Stasi, a state against its people

Storyline

STASI - five letters associated with dictatorship, terror, violation of human rights and mass surveillance. Stasi is an acronym for the Staatssicherheit, the East German State security apparatus: 100,000 employees distributed across 16 regional offices, each with their own prisons, and almost 200,000 official informants recruited from the East German population. These figures are higher than for any other secret police system in the Soviet bloc. And yet these all-powerful secret services disappeared almost instantly following the fall of the Berlin Wall, more than 30 years ago.

What the Stasi left behind is nothing short of explosive: 111km of files, 41 million record cards, 1.4 million photos, and a number of films and audio recordings which are still being explored by historians, journalists and the victims who want to understand why their lives were shattered. These are precious documents, saved from destruction by human rights activists. Thanks to their courage, we now have a much deeper understanding of the most effective secret service in the Communist world.

The Stasi has not yet revealed all of its secrets: there are still 16,000 paper sacks filled with around 60 million pieces of paper, potentially containing 40 million new documents. For the time being, most of these are being put back together by hand in a process that could take decades. To accelerate the process, German engineers have developed a special piece of software which has already been successfully tested.

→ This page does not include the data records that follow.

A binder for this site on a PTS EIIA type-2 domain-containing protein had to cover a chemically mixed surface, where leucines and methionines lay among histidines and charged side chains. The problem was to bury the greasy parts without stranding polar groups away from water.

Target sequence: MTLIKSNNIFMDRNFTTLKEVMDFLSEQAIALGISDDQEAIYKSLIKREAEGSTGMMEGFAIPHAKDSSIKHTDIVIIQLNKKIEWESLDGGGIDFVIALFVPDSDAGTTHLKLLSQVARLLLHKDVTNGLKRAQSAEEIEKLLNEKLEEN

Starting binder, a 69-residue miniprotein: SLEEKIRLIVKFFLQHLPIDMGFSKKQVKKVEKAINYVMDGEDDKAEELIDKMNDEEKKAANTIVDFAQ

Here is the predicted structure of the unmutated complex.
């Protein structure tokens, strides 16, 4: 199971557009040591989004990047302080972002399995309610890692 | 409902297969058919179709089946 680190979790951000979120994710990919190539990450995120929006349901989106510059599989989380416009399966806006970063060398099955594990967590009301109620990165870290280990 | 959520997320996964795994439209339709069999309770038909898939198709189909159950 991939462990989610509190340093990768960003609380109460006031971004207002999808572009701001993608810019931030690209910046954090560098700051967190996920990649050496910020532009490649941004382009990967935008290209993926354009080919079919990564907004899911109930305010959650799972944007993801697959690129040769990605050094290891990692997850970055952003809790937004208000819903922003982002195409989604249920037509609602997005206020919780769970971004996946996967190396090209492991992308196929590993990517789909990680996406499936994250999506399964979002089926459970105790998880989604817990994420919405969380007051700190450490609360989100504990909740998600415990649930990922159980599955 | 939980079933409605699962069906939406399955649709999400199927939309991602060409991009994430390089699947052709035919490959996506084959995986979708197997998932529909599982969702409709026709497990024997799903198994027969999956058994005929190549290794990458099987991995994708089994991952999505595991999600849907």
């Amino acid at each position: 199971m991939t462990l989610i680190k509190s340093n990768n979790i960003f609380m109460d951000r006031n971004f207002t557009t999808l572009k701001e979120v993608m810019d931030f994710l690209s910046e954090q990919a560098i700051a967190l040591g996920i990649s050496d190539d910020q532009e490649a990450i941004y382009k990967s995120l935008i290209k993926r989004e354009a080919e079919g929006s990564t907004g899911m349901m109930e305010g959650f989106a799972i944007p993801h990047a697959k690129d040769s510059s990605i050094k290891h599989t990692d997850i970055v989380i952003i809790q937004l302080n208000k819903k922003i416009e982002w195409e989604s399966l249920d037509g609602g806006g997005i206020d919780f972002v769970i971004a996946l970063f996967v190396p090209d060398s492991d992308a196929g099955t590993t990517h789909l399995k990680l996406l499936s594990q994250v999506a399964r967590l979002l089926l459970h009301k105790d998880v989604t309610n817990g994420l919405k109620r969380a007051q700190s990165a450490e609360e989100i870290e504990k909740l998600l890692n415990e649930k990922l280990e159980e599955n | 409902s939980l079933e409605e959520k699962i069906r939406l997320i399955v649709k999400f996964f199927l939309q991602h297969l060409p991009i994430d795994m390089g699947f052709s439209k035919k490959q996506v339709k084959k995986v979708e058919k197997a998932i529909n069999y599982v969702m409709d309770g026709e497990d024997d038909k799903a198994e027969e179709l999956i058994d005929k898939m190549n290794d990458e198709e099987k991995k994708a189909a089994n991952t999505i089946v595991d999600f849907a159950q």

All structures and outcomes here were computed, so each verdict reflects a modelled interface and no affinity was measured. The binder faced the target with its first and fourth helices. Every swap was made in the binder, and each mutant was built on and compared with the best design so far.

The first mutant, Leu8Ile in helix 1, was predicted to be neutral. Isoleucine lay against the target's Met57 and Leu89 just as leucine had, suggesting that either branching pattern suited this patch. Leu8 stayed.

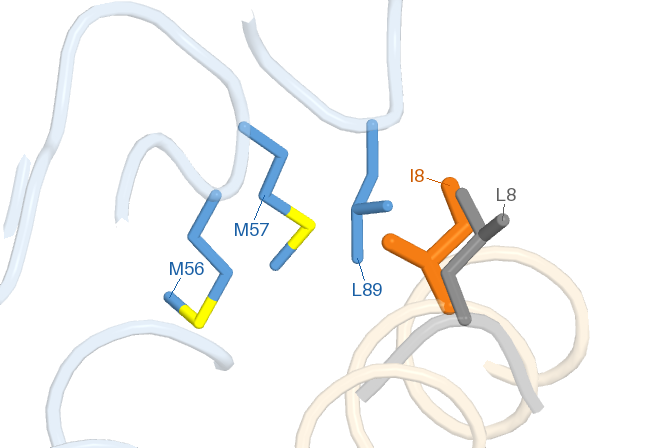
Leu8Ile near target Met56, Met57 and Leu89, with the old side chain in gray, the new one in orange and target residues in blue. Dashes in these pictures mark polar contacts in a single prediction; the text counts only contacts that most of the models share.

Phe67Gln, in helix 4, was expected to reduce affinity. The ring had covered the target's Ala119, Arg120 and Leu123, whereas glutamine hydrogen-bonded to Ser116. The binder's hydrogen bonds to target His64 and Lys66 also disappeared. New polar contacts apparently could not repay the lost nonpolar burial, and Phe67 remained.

Over the past thirty years, this reconstruction process has already revealed new information: it has shown that the Stasi had recruited minors as official informers, and had also forced former Nazis to spy for them. We know more about the psychological torture methods they used: known as “Zersetzung”, this was designed to isolate and break people without using force. Other reconstituted documents show that the Stasi had developed a terrifying plan to protect the regime as a last resort: concentration camps were planned, with the capacity to detain some 80,000 opponents in just 24 hours.

According to Roland Jahn, a former opponent of the regime and the director of the Stasi archives, this work must be continued with every means available, as an homage to the victims and as a lesson from German history. “If we stop exploring and reconstituting these documents, it will be one last victory for the Stasi - and we can’t allow that to happen.”

Nothing like the Stasi’s archives, and the transparency afforded by German government and society, have ever come to light before. They will play a key role in our film and allow us to develop various levels between the past and the present. Using new discoveries and original Stasi documents, we want to tell the story of the most effective secret service in the Communist bloc. Experts from around the world will help us analyse and understand them. At the same time, interviews with several ex-Stasi officers will shed light on their methods and allow us a rare glimpse of their state of mind, and the reasons why they pursued their compatriots for the sake of an ideology.

Their victims will also tell their stories, helping us understand not only the repression they faced, but also how this affects their lives to this day. For each of these, access to the archives was an important moment which helped them put together the pieces of their broken lives. Allowing a path for both individual reconstruction and a more collective rebuilding of trust in one’s community, the opening of the Stasi archives is also an opportunity to ask larger questions about historical re-evaluation. This is a sensitive topic in terms of German history, but is a crucial one for every democratic society.